El pan estaba tibio, la carne chorreaba jugo y la mostaza se escapaba por los costados. Irene, que apenas había probado la tostada que su hermana le obligó a comer esa mañana, devoraba cada bocado como si fuera un premio. Benjamín la miró de reojo y sonrió, con esa sonrisa que más tarde Irene aprendería a detestar.

—Esta fue mi quinta entrevista —dijo él, con la boca medio llena.

Irene levantó las cejas, sorprendida de que confesara algo tan personal.

—Esta es mi sexta —respondió, bajando la voz como si fuera un secreto. No solía admitirlo fuera de su casa—. Pero es la cuarta en este puesto. También apliqué para secretaria administrativa dos veces y no quedé.

Se rió de sí misma, con un gesto que mezclaba vergüenza y alivio.

—Creo que se imaginaron que querría hacer otras cosas —agregó, mordiendo su hamburguesa—. Estaba sobrecalificada, supongo.

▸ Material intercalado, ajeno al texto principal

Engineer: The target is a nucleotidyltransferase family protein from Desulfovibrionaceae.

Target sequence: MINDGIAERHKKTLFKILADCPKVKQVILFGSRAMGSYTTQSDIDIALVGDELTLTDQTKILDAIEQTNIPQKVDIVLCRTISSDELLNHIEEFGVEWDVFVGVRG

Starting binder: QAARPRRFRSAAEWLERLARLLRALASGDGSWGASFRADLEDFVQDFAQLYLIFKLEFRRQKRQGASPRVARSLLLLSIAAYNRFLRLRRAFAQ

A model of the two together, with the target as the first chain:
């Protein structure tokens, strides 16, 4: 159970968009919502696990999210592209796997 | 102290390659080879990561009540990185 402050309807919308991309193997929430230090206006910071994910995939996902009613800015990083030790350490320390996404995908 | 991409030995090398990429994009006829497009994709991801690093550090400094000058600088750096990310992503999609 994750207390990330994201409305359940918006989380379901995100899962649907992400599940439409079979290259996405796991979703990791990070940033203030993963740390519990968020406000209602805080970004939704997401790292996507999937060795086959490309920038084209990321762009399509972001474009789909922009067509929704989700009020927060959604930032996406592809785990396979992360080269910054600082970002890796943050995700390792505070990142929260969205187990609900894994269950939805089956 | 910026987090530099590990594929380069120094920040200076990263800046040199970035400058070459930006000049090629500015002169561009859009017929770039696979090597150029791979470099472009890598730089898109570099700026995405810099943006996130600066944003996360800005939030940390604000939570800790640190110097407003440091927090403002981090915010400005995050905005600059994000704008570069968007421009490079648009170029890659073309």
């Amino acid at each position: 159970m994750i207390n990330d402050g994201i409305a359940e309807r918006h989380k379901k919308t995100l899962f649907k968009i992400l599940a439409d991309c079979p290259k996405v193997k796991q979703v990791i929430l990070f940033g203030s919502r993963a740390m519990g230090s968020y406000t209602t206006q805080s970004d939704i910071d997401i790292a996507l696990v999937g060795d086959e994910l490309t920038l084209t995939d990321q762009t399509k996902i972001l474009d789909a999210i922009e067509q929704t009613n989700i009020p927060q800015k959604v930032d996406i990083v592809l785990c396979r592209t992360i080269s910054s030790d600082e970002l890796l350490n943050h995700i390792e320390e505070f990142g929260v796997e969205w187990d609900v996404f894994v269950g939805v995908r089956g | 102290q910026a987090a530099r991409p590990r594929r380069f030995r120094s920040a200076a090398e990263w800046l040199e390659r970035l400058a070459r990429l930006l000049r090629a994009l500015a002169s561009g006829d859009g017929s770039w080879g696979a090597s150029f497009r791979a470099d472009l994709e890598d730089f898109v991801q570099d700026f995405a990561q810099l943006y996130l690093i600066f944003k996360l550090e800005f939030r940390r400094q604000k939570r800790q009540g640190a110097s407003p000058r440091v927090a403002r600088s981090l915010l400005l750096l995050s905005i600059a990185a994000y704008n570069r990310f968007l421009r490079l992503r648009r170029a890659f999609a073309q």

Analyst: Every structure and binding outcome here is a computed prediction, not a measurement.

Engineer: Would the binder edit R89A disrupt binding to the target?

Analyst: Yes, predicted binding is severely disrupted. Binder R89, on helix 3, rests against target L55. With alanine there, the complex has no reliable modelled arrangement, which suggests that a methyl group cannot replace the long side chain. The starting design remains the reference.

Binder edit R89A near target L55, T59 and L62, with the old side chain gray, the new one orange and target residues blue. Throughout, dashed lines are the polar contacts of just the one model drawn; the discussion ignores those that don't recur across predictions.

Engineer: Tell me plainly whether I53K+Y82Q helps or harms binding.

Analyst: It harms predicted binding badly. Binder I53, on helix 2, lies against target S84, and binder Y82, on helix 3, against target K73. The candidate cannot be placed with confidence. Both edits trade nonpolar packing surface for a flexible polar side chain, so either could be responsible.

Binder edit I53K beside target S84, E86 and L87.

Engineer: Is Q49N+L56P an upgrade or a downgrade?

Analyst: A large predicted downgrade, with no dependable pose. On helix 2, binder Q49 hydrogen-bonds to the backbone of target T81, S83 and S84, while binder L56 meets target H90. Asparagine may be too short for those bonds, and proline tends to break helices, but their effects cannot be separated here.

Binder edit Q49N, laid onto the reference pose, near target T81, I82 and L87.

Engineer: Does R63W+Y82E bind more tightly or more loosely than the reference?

Benjamín soltó una risa breve, sincera.

—Qué tontos.

Por un instante, Irene también rió con él. El humo del carrito, el sabor salado de las papas compartidas, la complicidad de dos desconocidos que creían estar derrotados: todo eso parecía un momento ligero, casi amable. Nada parecido a los años siguiente a ese, mucho menos al ahora.

Un soplo de aire caliente en su oído la devolvió al presente. Se estremeció y giró apenas la cabeza: Benjamín estaba demasiado cerca.

—¿Tiene hambre, Irene? —preguntó con esa voz que siempre sonaba a provocación—. Estaba hablándote.

Como si su cuerpo la traicionara, el estómago rugió en respuesta. Irene apretó los labios, furiosa por la coincidencia. No lo había escuchado llamarla antes, y ahora él tenía la ventaja de haber captado su atención.

Iba a contestarle, pero escucharon la puerta al fondo del pasillo abrirse y ambos se pusieron de pie de inmediato.

—Buen día, jefe.

Saludaron en sincronía.

—Pasen, por favor —les indicó el señor Valterra.

Caminaron lado a lado hacia la oficina por la que desapareció su jefe, cuando llegaron a la puerta, Benjamín hizo un ademán exagerado para cederle el paso a Irene. Ella rodó los ojos y entró inmediatamente, se acercó al escritorio de su jefe y tomó asiento cuando él se lo indicó al verla.

—¿Algún nuevo y gran proyecto, señor Valterra? —consultó Benjamín al llegar con ellos y tomar asiento también.

La mujer a su lado sentía las primeras migrañas con solo pensar que tenían que hacer algún otro proyecto juntos, se masajeó las sienes y volvió la mirada a su jefe con una expresion un poco suplicante.

—Así es, Urriarte —contestó el mayor en aquella oficina, asintiendo—. Pero será diferente.

Se levantó de su silla y caminó rodeando su escritorio hasta encontrarse parado detras de sus dos empleados.